> **BRIEF**
Your answer must be a single number: the count of lines in the entries below that hold "dashed".

Dataset records

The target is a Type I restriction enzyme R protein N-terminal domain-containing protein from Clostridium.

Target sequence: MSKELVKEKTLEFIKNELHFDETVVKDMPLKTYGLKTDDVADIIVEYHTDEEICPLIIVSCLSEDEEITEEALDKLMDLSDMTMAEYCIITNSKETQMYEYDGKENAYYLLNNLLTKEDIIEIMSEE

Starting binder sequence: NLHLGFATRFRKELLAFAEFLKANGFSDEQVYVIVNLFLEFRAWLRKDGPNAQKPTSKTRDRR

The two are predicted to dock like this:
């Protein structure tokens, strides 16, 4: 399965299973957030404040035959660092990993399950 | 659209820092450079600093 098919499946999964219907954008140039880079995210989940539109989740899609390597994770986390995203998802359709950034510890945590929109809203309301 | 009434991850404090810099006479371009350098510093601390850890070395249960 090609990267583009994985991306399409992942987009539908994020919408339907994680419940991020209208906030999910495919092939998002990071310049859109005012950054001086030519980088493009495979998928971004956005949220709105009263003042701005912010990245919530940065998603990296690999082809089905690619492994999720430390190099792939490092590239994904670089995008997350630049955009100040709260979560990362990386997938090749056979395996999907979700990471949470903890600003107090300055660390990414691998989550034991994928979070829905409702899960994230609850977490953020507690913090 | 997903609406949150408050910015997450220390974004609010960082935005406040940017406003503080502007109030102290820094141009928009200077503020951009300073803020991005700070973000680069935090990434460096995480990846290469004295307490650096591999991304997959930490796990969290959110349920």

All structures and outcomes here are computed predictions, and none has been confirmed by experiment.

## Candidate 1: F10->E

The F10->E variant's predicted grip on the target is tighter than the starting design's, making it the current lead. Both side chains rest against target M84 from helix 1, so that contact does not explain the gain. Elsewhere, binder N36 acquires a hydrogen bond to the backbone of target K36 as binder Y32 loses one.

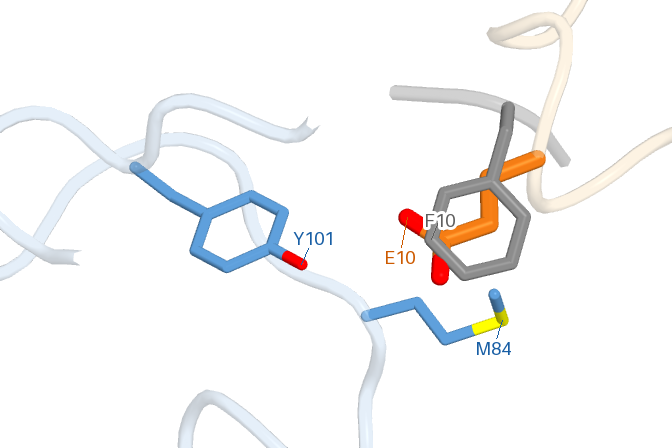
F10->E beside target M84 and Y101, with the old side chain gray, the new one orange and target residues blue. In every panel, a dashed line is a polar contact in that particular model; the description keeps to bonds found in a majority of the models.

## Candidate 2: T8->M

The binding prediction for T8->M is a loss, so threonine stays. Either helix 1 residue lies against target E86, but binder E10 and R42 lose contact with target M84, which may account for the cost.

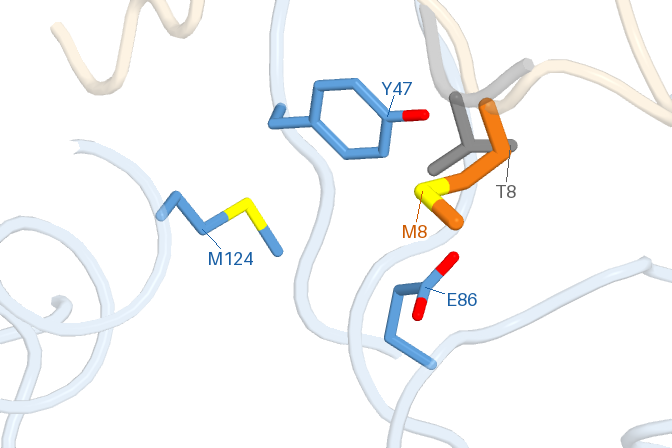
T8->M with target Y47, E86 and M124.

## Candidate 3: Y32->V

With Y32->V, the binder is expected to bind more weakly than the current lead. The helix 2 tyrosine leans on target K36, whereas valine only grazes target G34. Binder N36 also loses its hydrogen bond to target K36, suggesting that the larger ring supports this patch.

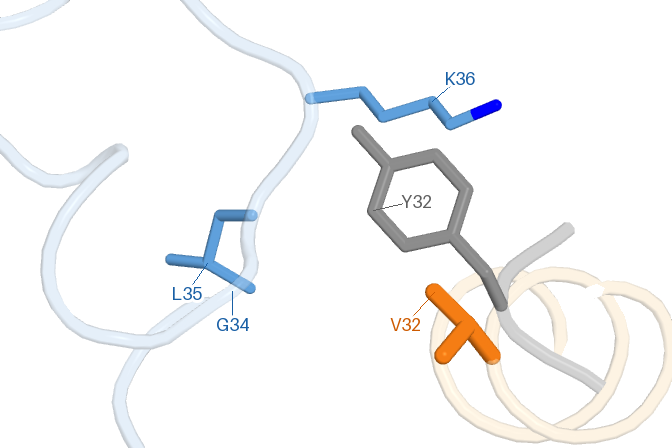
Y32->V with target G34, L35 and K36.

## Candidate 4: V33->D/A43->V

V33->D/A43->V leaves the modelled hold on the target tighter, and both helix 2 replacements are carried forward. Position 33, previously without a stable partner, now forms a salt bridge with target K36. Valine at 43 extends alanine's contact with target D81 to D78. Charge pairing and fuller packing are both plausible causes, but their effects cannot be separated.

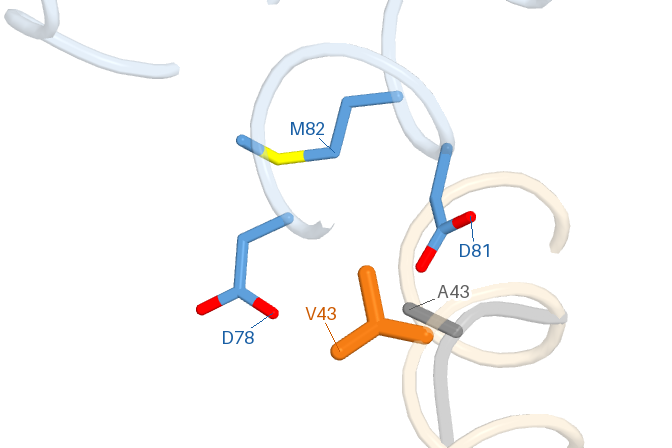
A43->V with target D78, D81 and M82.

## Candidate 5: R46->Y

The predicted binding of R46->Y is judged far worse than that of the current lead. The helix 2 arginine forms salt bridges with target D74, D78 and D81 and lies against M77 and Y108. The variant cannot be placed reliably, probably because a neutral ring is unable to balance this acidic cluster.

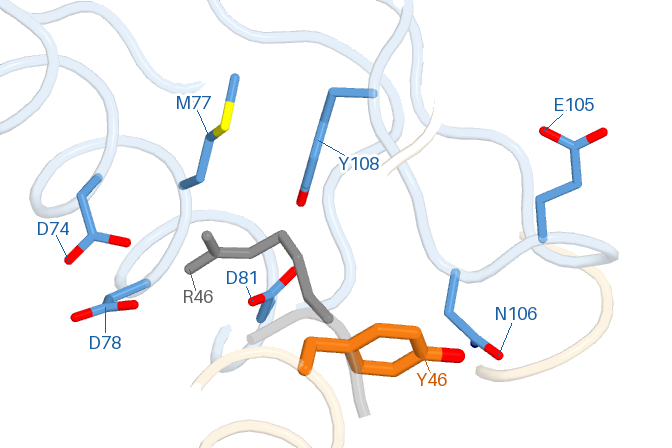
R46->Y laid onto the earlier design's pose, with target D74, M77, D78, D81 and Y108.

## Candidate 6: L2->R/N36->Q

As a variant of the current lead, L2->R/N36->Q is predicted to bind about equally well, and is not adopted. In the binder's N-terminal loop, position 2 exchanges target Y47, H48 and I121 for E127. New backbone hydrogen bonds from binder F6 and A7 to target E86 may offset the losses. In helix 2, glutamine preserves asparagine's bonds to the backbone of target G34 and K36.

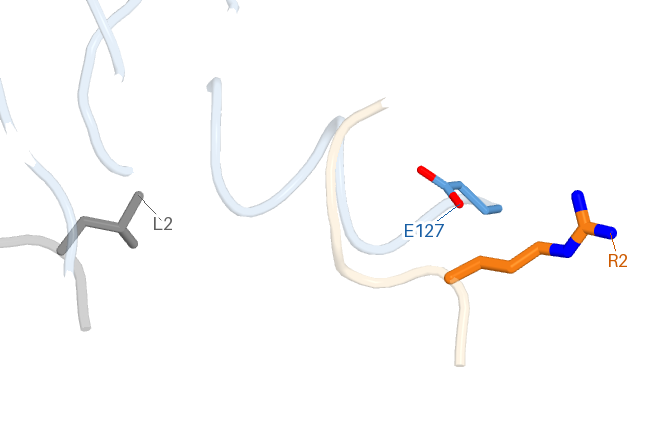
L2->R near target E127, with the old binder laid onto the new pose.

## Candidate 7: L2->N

...

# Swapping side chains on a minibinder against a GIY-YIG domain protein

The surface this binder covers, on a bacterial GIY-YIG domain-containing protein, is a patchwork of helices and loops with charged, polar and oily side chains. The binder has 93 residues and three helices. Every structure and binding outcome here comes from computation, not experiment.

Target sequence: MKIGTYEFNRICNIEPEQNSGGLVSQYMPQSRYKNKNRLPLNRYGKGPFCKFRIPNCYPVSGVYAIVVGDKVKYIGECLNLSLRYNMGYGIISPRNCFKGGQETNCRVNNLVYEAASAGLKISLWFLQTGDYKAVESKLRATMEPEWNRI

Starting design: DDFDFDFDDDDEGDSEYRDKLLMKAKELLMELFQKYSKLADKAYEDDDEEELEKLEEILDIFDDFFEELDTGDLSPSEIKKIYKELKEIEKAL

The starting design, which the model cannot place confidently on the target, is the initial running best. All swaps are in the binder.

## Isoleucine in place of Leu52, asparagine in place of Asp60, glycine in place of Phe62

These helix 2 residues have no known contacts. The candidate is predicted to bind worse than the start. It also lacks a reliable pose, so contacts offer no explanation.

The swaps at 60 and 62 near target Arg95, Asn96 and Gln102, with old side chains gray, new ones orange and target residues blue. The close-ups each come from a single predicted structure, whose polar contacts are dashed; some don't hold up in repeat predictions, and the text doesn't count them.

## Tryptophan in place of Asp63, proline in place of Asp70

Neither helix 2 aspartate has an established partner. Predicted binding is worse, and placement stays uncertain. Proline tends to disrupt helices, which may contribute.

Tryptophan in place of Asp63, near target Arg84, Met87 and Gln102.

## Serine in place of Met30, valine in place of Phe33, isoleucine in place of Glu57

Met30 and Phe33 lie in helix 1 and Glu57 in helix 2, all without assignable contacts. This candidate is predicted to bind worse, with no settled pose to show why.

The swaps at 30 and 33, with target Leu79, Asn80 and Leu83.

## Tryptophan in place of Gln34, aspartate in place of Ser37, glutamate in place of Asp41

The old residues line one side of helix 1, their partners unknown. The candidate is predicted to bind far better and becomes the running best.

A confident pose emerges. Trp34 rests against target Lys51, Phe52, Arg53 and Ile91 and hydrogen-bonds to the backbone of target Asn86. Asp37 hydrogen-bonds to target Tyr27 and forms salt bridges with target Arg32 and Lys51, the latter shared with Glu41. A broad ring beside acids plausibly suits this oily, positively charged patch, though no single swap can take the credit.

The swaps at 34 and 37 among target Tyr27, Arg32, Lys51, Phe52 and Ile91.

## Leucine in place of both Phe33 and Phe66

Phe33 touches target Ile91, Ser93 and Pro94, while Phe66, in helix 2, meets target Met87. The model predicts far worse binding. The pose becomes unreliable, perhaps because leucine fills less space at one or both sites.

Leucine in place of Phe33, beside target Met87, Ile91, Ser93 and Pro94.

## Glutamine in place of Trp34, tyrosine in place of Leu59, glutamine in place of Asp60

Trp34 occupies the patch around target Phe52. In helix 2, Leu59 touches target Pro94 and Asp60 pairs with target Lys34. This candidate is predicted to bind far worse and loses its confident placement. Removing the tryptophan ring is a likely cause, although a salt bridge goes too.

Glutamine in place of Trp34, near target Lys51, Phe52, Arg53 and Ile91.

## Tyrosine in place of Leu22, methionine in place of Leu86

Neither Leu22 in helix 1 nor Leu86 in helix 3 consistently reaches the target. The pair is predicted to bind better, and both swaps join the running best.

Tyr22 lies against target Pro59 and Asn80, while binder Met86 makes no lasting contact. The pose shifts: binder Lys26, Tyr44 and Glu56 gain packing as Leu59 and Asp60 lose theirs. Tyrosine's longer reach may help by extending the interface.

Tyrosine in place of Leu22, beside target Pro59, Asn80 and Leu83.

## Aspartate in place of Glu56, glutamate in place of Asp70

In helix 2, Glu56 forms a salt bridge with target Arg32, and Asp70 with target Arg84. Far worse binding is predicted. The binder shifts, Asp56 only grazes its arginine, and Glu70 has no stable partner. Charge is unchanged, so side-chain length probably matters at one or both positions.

> **TASK RESPONSE**
2